(Source records)
:::::

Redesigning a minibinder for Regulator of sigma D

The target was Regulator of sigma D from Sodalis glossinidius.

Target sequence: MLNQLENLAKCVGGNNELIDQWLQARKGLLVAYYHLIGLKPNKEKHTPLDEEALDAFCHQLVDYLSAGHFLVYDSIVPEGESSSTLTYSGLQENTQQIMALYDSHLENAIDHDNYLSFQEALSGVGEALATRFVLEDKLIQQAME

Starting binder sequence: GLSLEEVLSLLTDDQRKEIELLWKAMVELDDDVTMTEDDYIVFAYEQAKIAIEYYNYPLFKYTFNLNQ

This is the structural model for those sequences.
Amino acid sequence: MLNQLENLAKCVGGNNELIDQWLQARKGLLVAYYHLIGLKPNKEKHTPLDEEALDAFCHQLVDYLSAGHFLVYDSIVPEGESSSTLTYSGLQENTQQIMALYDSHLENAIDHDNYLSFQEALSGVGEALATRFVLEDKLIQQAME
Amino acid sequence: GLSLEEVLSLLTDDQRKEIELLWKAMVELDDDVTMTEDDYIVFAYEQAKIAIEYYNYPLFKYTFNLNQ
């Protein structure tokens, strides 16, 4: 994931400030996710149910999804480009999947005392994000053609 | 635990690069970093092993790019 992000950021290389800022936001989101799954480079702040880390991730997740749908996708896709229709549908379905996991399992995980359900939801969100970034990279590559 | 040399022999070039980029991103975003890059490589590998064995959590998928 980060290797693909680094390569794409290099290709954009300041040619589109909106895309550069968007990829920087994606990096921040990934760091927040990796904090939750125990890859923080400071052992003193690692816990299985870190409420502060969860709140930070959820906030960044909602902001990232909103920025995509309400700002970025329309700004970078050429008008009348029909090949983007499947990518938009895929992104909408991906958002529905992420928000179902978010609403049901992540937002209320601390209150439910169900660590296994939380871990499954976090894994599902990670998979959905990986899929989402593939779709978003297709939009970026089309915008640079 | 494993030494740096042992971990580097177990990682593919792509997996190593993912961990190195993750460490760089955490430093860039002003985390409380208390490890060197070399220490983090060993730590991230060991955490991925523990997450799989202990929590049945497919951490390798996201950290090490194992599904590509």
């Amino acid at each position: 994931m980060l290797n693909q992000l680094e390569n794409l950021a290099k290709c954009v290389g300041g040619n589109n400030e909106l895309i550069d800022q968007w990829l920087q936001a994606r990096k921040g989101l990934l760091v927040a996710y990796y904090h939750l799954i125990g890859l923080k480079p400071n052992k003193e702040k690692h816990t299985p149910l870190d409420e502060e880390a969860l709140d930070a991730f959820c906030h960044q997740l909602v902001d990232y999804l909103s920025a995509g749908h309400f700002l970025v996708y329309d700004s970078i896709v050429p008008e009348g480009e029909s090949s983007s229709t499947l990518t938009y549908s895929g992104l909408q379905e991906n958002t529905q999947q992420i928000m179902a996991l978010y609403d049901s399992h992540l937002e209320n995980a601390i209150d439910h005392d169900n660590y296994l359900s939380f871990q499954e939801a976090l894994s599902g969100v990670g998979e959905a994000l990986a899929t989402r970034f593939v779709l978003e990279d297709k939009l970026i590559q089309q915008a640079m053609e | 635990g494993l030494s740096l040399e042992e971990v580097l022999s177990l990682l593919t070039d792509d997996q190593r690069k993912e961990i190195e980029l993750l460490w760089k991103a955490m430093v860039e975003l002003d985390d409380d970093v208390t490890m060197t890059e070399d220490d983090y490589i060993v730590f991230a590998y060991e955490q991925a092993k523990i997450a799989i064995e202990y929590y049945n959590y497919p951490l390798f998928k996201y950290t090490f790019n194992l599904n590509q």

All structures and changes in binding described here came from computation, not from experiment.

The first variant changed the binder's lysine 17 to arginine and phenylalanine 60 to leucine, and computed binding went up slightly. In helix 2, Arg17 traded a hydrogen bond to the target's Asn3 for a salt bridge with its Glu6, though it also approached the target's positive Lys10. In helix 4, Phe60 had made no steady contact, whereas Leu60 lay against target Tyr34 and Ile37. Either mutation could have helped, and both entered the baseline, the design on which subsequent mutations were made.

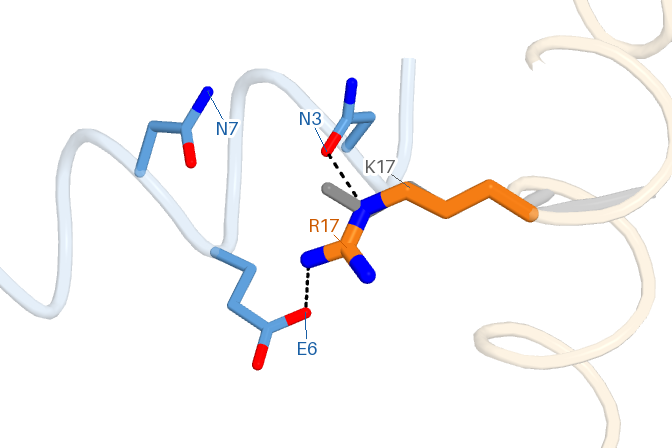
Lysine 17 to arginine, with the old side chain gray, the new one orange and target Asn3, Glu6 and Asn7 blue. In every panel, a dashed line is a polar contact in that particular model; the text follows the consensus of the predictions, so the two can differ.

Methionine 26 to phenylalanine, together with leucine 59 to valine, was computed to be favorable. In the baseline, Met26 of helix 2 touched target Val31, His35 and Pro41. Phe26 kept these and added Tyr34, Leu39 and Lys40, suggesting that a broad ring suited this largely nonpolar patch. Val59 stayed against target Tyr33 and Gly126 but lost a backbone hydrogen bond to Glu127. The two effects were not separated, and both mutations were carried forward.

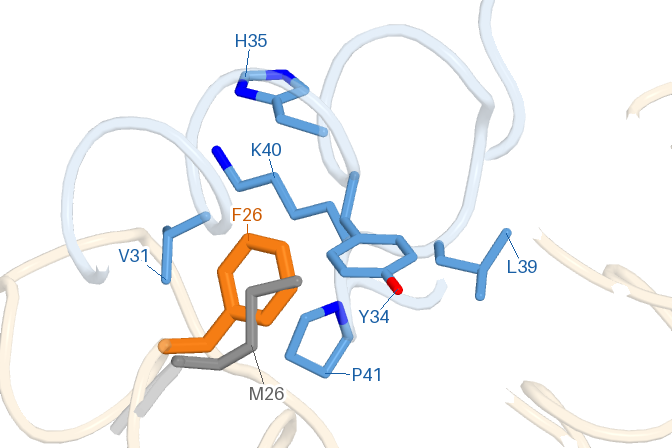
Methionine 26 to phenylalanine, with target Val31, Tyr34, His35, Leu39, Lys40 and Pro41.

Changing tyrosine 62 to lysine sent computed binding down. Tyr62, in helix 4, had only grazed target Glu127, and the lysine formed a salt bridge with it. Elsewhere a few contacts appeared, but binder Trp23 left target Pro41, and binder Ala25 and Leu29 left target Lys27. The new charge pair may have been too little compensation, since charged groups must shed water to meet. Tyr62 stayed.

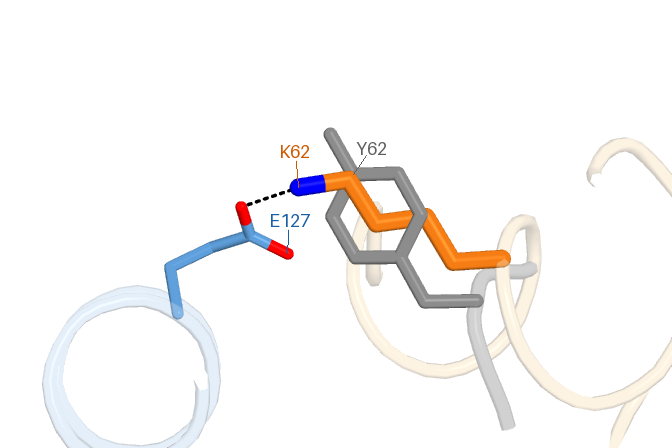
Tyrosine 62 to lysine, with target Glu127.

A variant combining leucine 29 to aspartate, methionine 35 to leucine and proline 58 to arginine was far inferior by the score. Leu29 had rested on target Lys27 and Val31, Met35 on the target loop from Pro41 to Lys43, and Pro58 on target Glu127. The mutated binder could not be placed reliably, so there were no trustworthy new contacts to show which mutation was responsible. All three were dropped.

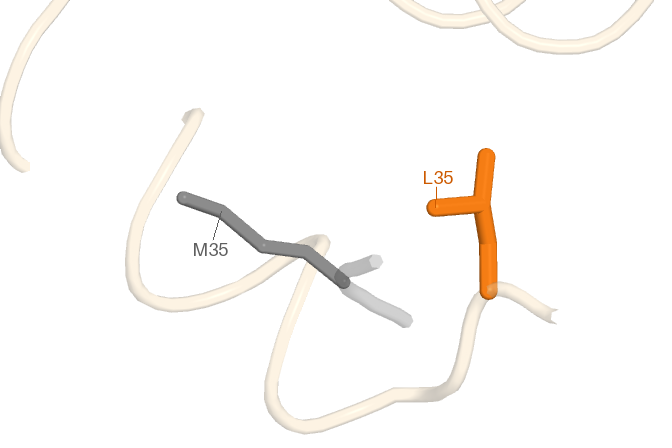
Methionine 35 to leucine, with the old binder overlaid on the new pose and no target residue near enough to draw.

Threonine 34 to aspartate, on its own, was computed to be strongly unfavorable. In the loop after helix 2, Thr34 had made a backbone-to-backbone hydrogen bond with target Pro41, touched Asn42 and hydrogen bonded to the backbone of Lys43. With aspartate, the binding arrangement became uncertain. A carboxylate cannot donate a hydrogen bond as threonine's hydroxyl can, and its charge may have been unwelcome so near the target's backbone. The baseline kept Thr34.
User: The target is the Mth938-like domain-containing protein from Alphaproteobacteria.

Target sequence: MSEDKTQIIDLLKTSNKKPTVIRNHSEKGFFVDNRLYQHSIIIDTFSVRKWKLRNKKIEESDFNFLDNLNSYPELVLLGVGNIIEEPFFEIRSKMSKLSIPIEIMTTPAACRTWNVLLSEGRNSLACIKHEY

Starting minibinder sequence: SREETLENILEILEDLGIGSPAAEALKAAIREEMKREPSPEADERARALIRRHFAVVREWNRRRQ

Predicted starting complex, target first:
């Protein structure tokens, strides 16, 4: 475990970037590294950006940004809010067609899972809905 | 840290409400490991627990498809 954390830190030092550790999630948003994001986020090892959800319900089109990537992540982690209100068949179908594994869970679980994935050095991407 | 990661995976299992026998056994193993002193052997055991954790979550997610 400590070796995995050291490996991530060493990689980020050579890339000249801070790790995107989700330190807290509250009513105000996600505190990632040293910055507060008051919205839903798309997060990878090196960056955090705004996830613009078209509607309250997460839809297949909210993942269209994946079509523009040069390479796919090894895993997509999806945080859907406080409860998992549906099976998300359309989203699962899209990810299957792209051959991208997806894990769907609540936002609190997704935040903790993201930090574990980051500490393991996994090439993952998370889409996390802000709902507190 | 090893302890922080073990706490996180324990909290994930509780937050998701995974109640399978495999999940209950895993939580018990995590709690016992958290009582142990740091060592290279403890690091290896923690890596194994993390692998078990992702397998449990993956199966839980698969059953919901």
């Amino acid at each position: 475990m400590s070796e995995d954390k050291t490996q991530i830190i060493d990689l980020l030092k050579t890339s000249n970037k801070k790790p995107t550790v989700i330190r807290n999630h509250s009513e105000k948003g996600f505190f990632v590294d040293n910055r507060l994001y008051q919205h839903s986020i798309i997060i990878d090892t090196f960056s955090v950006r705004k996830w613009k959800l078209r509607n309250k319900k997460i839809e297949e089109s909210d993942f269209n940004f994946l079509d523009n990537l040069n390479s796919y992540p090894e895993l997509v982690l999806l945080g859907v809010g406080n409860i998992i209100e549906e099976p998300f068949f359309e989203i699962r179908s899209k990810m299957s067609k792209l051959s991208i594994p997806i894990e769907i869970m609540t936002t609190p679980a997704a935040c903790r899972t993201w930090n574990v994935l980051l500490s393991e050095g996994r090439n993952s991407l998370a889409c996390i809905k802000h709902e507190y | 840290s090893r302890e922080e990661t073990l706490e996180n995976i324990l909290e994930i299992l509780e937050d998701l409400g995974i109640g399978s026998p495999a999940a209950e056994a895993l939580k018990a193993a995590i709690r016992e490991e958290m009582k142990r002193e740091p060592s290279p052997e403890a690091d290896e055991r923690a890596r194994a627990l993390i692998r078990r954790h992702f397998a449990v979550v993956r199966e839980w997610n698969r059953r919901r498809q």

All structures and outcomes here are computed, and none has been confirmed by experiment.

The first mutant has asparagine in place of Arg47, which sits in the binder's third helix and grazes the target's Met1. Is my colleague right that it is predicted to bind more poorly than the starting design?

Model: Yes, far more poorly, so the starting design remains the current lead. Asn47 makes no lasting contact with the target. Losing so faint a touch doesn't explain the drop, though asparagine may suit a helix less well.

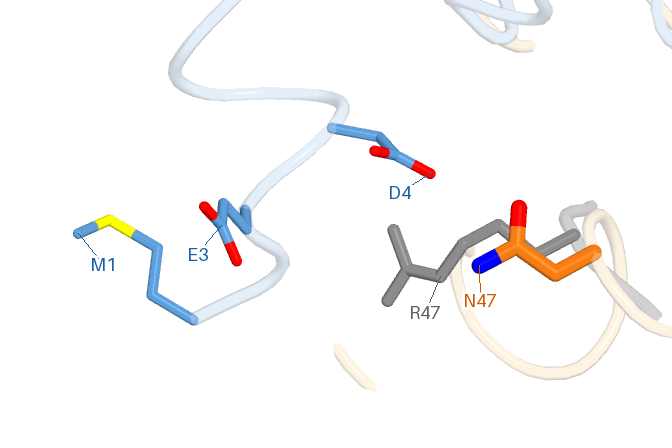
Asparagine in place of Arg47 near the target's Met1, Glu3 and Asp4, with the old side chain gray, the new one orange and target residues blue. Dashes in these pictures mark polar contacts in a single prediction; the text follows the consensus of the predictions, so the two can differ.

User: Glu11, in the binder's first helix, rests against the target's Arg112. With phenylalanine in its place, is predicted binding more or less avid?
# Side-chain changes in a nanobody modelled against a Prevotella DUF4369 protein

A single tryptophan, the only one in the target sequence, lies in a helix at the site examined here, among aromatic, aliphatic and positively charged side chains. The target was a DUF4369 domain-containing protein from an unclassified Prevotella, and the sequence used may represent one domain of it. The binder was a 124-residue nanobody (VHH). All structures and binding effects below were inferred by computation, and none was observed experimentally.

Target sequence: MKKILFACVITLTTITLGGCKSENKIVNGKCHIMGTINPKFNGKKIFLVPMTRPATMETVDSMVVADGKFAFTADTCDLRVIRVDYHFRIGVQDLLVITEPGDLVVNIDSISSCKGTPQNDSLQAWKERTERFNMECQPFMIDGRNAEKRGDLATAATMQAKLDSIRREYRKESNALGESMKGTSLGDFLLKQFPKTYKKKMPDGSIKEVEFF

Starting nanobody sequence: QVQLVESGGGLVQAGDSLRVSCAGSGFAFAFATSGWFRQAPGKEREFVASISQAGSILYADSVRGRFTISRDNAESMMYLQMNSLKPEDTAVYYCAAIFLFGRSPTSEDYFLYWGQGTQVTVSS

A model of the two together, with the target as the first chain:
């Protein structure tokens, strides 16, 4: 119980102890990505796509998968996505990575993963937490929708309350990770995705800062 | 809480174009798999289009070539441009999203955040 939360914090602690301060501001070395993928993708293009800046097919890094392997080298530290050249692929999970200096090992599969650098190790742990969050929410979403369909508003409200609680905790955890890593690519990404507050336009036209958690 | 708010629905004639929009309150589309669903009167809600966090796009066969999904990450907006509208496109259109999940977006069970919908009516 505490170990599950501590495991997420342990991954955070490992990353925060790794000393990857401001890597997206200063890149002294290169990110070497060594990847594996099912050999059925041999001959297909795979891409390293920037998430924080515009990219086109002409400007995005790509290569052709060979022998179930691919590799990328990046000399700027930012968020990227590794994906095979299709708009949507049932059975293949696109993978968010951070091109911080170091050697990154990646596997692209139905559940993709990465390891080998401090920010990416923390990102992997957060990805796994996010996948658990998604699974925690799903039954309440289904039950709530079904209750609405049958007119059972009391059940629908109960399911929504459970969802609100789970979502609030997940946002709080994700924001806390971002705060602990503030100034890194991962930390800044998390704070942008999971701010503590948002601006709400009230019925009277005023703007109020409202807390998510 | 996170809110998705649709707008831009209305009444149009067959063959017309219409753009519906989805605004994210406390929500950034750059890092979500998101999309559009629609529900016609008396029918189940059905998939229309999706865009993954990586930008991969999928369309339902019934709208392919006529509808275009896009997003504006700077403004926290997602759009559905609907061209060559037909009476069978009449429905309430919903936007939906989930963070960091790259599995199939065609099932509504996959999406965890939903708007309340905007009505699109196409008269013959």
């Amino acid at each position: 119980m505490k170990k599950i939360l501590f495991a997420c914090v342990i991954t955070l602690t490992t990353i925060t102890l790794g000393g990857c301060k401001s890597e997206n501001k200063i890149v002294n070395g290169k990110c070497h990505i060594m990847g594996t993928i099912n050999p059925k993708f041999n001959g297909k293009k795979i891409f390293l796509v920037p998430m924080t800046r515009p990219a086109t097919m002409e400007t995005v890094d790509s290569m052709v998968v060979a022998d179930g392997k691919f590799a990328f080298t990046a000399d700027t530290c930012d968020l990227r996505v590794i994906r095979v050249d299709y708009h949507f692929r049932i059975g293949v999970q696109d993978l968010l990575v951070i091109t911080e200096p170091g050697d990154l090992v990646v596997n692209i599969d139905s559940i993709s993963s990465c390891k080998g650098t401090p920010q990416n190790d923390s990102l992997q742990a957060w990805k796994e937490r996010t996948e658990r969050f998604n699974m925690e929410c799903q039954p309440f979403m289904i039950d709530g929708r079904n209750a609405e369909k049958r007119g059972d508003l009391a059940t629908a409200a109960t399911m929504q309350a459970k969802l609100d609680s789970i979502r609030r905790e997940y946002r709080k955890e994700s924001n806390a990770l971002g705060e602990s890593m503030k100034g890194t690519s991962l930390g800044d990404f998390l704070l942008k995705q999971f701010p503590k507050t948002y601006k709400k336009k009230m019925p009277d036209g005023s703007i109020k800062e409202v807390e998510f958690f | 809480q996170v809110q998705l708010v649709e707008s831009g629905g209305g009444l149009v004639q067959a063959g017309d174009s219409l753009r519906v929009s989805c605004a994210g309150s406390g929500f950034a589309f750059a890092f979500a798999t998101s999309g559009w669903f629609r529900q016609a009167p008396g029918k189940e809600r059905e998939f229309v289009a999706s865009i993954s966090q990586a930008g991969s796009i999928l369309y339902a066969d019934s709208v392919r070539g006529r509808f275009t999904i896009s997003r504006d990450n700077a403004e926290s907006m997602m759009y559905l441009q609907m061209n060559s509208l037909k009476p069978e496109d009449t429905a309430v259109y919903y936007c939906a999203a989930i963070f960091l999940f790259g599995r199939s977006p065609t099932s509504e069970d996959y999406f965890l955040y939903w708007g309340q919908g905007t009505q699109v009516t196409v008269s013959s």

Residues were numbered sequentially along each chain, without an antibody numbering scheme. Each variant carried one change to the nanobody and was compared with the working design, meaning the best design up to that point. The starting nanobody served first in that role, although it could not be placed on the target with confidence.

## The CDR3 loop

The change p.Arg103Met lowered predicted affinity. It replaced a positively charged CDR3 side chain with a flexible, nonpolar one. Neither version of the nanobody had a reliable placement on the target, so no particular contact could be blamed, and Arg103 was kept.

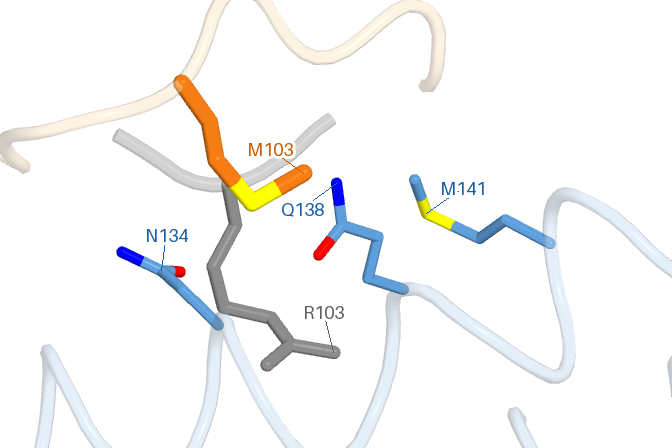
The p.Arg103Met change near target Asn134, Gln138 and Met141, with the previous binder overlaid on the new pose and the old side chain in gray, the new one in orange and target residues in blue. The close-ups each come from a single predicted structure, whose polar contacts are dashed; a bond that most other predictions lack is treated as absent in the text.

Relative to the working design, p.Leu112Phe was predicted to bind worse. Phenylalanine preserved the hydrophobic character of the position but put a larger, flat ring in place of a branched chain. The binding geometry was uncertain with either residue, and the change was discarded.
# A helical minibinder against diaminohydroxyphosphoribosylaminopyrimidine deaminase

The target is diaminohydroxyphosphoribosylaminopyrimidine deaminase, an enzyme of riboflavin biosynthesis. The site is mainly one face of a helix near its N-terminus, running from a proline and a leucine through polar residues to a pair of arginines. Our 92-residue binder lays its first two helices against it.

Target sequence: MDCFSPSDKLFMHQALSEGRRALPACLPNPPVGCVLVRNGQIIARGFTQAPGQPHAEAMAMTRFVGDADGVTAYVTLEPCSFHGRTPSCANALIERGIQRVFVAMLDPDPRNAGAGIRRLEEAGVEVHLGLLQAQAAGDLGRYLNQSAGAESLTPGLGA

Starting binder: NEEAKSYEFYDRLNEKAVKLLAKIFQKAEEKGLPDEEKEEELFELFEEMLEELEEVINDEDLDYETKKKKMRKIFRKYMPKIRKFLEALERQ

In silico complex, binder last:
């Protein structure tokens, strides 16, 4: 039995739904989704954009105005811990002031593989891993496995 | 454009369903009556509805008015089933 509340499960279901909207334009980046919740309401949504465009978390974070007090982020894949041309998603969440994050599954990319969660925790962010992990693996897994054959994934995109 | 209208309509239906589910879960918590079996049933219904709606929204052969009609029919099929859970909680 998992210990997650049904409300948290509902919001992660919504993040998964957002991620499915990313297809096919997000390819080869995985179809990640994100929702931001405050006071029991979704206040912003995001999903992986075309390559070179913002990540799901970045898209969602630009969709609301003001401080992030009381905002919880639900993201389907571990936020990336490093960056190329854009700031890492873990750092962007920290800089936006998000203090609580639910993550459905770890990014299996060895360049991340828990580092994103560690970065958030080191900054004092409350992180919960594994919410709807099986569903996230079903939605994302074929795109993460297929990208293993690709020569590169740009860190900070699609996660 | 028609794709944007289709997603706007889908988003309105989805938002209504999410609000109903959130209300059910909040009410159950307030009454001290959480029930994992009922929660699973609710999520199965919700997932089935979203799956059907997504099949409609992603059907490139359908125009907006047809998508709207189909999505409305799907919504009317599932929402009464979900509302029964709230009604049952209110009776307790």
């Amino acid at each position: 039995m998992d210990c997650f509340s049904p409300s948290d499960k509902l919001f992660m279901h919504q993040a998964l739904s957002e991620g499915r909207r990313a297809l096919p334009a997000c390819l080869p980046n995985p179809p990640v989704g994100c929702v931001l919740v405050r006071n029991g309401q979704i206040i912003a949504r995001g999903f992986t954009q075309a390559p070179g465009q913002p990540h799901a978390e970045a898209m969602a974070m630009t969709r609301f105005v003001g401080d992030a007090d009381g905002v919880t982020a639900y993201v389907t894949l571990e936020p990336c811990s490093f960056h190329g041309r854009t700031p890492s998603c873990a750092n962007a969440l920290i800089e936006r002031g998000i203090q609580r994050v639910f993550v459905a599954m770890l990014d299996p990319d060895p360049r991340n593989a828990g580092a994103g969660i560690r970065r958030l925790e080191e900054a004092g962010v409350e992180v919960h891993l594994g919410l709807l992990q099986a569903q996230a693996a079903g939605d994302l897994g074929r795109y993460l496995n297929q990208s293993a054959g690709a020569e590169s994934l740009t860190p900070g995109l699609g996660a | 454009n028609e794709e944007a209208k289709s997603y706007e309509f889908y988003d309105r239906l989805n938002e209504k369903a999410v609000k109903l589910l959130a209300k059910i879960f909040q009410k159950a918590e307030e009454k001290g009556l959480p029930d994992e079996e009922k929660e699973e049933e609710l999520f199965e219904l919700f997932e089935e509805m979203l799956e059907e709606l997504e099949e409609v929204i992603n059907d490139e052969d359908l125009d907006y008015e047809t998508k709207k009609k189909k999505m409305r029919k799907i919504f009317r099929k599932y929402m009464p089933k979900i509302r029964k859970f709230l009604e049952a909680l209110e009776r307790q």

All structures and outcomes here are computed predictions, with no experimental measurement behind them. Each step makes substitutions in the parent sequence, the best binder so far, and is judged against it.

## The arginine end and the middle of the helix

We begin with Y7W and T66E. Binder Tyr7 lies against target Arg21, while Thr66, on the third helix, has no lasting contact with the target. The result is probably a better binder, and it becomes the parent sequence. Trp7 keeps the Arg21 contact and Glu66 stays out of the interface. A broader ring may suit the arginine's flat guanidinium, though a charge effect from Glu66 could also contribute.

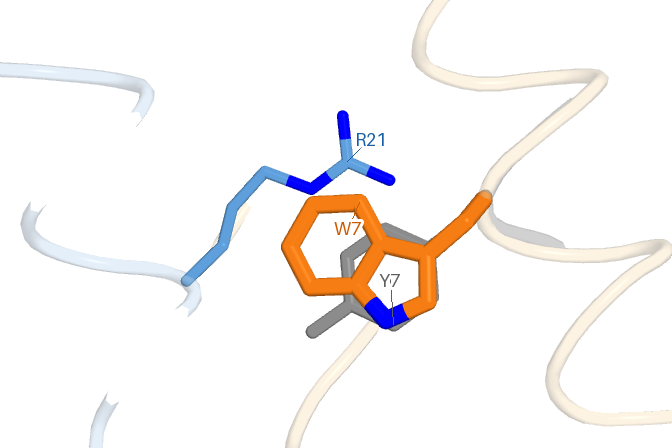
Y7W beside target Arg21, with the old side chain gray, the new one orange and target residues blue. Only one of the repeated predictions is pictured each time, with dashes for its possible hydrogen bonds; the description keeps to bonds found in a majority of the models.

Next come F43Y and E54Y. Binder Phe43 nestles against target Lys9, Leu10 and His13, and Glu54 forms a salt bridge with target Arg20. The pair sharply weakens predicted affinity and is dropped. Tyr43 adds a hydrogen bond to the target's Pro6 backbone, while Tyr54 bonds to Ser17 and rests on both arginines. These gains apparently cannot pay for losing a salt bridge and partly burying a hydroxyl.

:::::

[YOUR ASSIGNMENT]
Lines with "arginines" in the records above: copy every one of them.

[SOLUTION]
The target is diaminohydroxyphosphoribosylaminopyrimidine deaminase, an enzyme of riboflavin biosynthesis. The site is mainly one face of a helix near its N-terminus, running from a proline and a leucine through polar residues to a pair of arginines. Our 92-residue binder lays its first two helices against it.
Next come F43Y and E54Y. Binder Phe43 nestles against target Lys9, Leu10 and His13, and Glu54 forms a salt bridge with target Arg20. The pair sharply weakens predicted affinity and is dropped. Tyr43 adds a hydrogen bond to the target's Pro6 backbone, while Tyr54 bonds to Ser17 and rests on both arginines. These gains apparently cannot pay for losing a salt bridge and partly burying a hydroxyl.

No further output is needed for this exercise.